Data records >>
——————————
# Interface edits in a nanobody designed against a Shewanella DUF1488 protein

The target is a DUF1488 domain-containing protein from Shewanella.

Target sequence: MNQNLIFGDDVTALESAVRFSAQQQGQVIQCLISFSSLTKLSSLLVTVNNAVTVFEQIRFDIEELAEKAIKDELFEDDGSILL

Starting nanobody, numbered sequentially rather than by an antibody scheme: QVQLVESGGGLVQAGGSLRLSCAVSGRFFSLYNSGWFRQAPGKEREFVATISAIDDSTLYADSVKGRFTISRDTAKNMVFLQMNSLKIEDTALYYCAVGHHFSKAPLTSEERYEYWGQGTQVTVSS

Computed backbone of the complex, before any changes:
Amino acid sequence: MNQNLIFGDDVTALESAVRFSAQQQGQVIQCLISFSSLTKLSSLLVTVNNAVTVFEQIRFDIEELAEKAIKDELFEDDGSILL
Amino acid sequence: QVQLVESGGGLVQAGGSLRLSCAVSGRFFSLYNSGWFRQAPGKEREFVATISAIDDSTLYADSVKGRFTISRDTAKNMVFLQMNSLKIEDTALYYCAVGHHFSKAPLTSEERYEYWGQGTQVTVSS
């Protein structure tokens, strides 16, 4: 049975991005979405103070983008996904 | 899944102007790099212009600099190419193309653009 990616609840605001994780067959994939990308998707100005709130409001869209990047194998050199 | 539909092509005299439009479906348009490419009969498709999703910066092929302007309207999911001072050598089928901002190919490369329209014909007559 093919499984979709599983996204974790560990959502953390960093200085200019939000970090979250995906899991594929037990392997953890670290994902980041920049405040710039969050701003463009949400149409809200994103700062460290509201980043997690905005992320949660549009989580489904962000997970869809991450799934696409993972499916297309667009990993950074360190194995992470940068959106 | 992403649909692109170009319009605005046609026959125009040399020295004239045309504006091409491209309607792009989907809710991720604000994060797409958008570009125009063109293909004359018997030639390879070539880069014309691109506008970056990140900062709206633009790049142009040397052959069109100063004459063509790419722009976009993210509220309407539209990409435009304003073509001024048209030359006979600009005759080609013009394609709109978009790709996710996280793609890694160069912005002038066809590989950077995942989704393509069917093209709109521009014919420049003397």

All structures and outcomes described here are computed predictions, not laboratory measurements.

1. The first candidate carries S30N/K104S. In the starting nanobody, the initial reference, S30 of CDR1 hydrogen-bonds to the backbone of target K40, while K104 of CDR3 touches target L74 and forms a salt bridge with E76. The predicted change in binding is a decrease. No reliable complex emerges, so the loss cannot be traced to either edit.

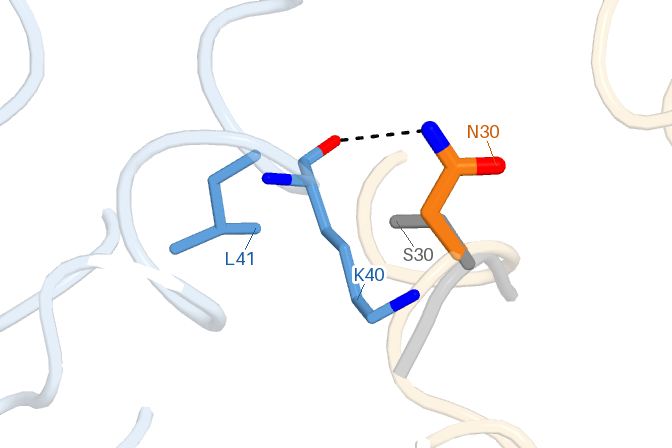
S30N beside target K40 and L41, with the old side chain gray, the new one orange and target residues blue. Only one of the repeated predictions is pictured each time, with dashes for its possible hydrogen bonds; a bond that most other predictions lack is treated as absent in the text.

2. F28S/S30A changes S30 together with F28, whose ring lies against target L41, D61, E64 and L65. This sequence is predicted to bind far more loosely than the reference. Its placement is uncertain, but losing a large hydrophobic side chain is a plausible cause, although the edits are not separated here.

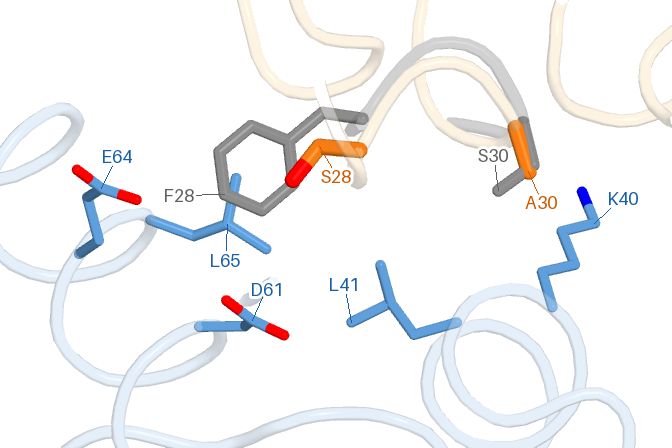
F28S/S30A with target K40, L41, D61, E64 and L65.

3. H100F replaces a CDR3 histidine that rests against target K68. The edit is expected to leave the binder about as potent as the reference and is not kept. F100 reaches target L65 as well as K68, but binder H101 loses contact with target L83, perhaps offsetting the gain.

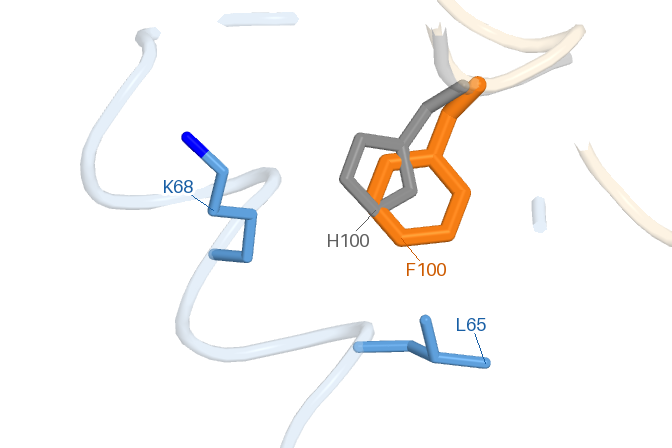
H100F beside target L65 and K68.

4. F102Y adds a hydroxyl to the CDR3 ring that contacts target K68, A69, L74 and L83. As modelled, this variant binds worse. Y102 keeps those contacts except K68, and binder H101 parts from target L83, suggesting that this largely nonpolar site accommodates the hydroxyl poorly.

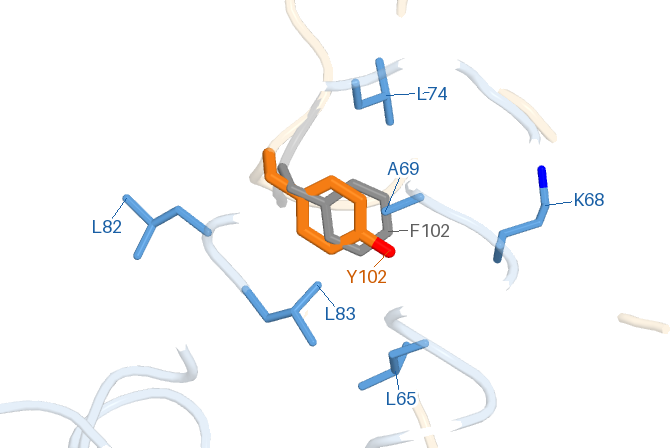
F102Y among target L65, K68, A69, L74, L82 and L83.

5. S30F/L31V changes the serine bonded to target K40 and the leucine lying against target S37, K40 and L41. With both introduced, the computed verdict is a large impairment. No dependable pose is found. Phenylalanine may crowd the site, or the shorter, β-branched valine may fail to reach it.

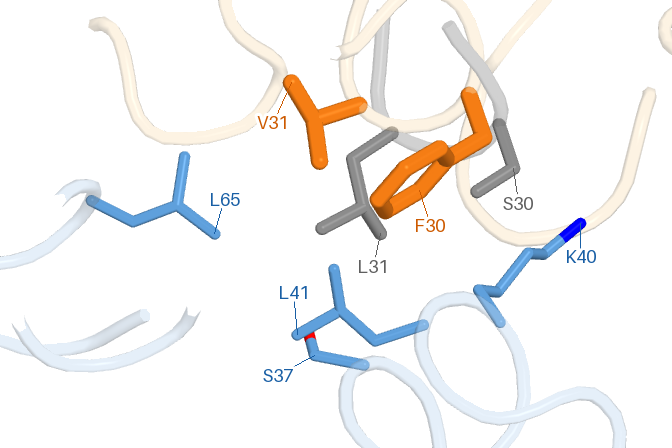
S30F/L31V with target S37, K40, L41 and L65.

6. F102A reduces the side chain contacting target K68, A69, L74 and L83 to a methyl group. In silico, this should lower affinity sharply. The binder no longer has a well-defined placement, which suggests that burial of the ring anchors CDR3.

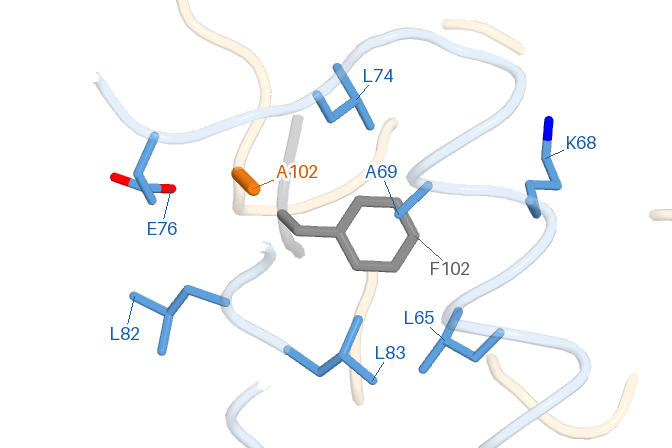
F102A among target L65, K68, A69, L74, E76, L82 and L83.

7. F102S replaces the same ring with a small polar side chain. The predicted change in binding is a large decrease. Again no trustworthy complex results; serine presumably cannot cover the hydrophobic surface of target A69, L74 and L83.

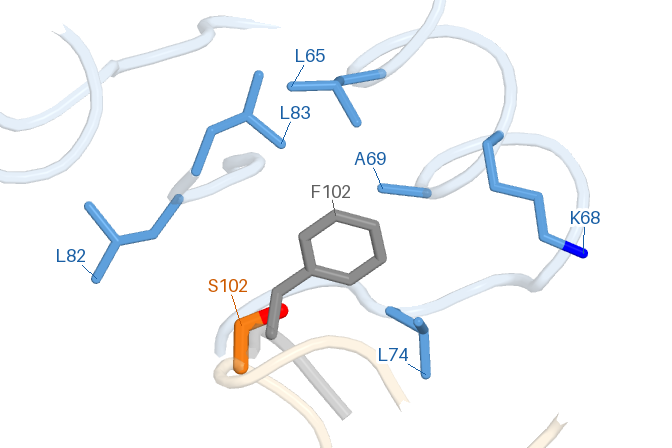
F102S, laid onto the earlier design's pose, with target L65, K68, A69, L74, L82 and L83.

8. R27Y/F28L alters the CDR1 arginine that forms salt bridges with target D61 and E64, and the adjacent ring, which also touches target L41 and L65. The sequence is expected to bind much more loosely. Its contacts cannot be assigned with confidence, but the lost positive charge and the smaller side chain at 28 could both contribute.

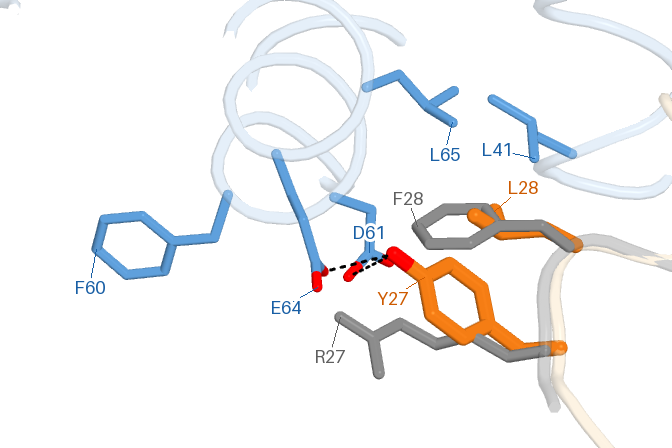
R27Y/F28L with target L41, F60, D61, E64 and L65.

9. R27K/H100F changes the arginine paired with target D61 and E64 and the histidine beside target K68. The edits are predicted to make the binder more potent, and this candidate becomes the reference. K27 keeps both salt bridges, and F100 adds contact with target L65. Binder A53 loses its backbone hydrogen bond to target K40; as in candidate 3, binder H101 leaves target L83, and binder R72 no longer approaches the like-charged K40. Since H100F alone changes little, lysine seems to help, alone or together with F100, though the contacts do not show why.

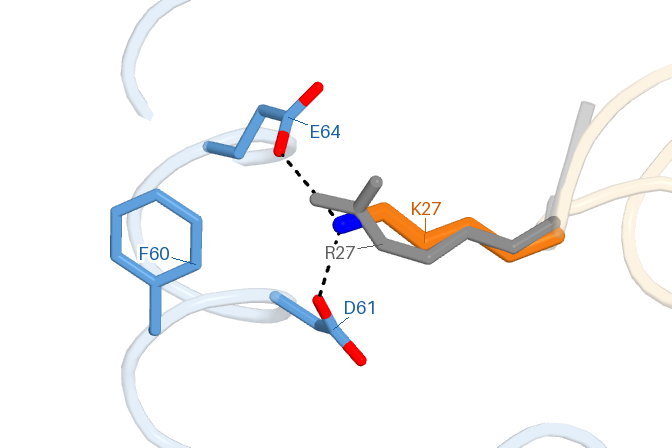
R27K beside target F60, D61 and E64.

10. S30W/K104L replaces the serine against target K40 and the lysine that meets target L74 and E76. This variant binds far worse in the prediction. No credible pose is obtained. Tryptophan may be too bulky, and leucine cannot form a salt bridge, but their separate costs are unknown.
——————————
Work order >>
Repeat the records above word for word. Pictures stay out of the copy.

Solved exercise >>
# Interface edits in a nanobody designed against a Shewanella DUF1488 protein

The target is a DUF1488 domain-containing protein from Shewanella.

Target sequence: MNQNLIFGDDVTALESAVRFSAQQQGQVIQCLISFSSLTKLSSLLVTVNNAVTVFEQIRFDIEELAEKAIKDELFEDDGSILL

Starting nanobody, numbered sequentially rather than by an antibody scheme: QVQLVESGGGLVQAGGSLRLSCAVSGRFFSLYNSGWFRQAPGKEREFVATISAIDDSTLYADSVKGRFTISRDTAKNMVFLQMNSLKIEDTALYYCAVGHHFSKAPLTSEERYEYWGQGTQVTVSS

Computed backbone of the complex, before any changes:
Amino acid sequence: MNQNLIFGDDVTALESAVRFSAQQQGQVIQCLISFSSLTKLSSLLVTVNNAVTVFEQIRFDIEELAEKAIKDELFEDDGSILL
Amino acid sequence: QVQLVESGGGLVQAGGSLRLSCAVSGRFFSLYNSGWFRQAPGKEREFVATISAIDDSTLYADSVKGRFTISRDTAKNMVFLQMNSLKIEDTALYYCAVGHHFSKAPLTSEERYEYWGQGTQVTVSS
């Protein structure tokens, strides 16, 4: 049975991005979405103070983008996904 | 899944102007790099212009600099190419193309653009 990616609840605001994780067959994939990308998707100005709130409001869209990047194998050199 | 539909092509005299439009479906348009490419009969498709999703910066092929302007309207999911001072050598089928901002190919490369329209014909007559 093919499984979709599983996204974790560990959502953390960093200085200019939000970090979250995906899991594929037990392997953890670290994902980041920049405040710039969050701003463009949400149409809200994103700062460290509201980043997690905005992320949660549009989580489904962000997970869809991450799934696409993972499916297309667009990993950074360190194995992470940068959106 | 992403649909692109170009319009605005046609026959125009040399020295004239045309504006091409491209309607792009989907809710991720604000994060797409958008570009125009063109293909004359018997030639390879070539880069014309691109506008970056990140900062709206633009790049142009040397052959069109100063004459063509790419722009976009993210509220309407539209990409435009304003073509001024048209030359006979600009005759080609013009394609709109978009790709996710996280793609890694160069912005002038066809590989950077995942989704393509069917093209709109521009014919420049003397």

All structures and outcomes described here are computed predictions, not laboratory measurements.

1. The first candidate carries S30N/K104S. In the starting nanobody, the initial reference, S30 of CDR1 hydrogen-bonds to the backbone of target K40, while K104 of CDR3 touches target L74 and forms a salt bridge with E76. The predicted change in binding is a decrease. No reliable complex emerges, so the loss cannot be traced to either edit.

S30N beside target K40 and L41, with the old side chain gray, the new one orange and target residues blue. Only one of the repeated predictions is pictured each time, with dashes for its possible hydrogen bonds; a bond that most other predictions lack is treated as absent in the text.

2. F28S/S30A changes S30 together with F28, whose ring lies against target L41, D61, E64 and L65. This sequence is predicted to bind far more loosely than the reference. Its placement is uncertain, but losing a large hydrophobic side chain is a plausible cause, although the edits are not separated here.

F28S/S30A with target K40, L41, D61, E64 and L65.

3. H100F replaces a CDR3 histidine that rests against target K68. The edit is expected to leave the binder about as potent as the reference and is not kept. F100 reaches target L65 as well as K68, but binder H101 loses contact with target L83, perhaps offsetting the gain.

H100F beside target L65 and K68.

4. F102Y adds a hydroxyl to the CDR3 ring that contacts target K68, A69, L74 and L83. As modelled, this variant binds worse. Y102 keeps those contacts except K68, and binder H101 parts from target L83, suggesting that this largely nonpolar site accommodates the hydroxyl poorly.

F102Y among target L65, K68, A69, L74, L82 and L83.

5. S30F/L31V changes the serine bonded to target K40 and the leucine lying against target S37, K40 and L41. With both introduced, the computed verdict is a large impairment. No dependable pose is found. Phenylalanine may crowd the site, or the shorter, β-branched valine may fail to reach it.

S30F/L31V with target S37, K40, L41 and L65.

6. F102A reduces the side chain contacting target K68, A69, L74 and L83 to a methyl group. In silico, this should lower affinity sharply. The binder no longer has a well-defined placement, which suggests that burial of the ring anchors CDR3.

F102A among target L65, K68, A69, L74, E76, L82 and L83.

7. F102S replaces the same ring with a small polar side chain. The predicted change in binding is a large decrease. Again no trustworthy complex results; serine presumably cannot cover the hydrophobic surface of target A69, L74 and L83.

F102S, laid onto the earlier design's pose, with target L65, K68, A69, L74, L82 and L83.

8. R27Y/F28L alters the CDR1 arginine that forms salt bridges with target D61 and E64, and the adjacent ring, which also touches target L41 and L65. The sequence is expected to bind much more loosely. Its contacts cannot be assigned with confidence, but the lost positive charge and the smaller side chain at 28 could both contribute.

R27Y/F28L with target L41, F60, D61, E64 and L65.

9. R27K/H100F changes the arginine paired with target D61 and E64 and the histidine beside target K68. The edits are predicted to make the binder more potent, and this candidate becomes the reference. K27 keeps both salt bridges, and F100 adds contact with target L65. Binder A53 loses its backbone hydrogen bond to target K40; as in candidate 3, binder H101 leaves target L83, and binder R72 no longer approaches the like-charged K40. Since H100F alone changes little, lysine seems to help, alone or together with F100, though the contacts do not show why.

R27K beside target F60, D61 and E64.

10. S30W/K104L replaces the serine against target K40 and the lysine that meets target L74 and E76. This variant binds far worse in the prediction. No credible pose is obtained. Tryptophan may be too bulky, and leucine cannot form a salt bridge, but their separate costs are unknown.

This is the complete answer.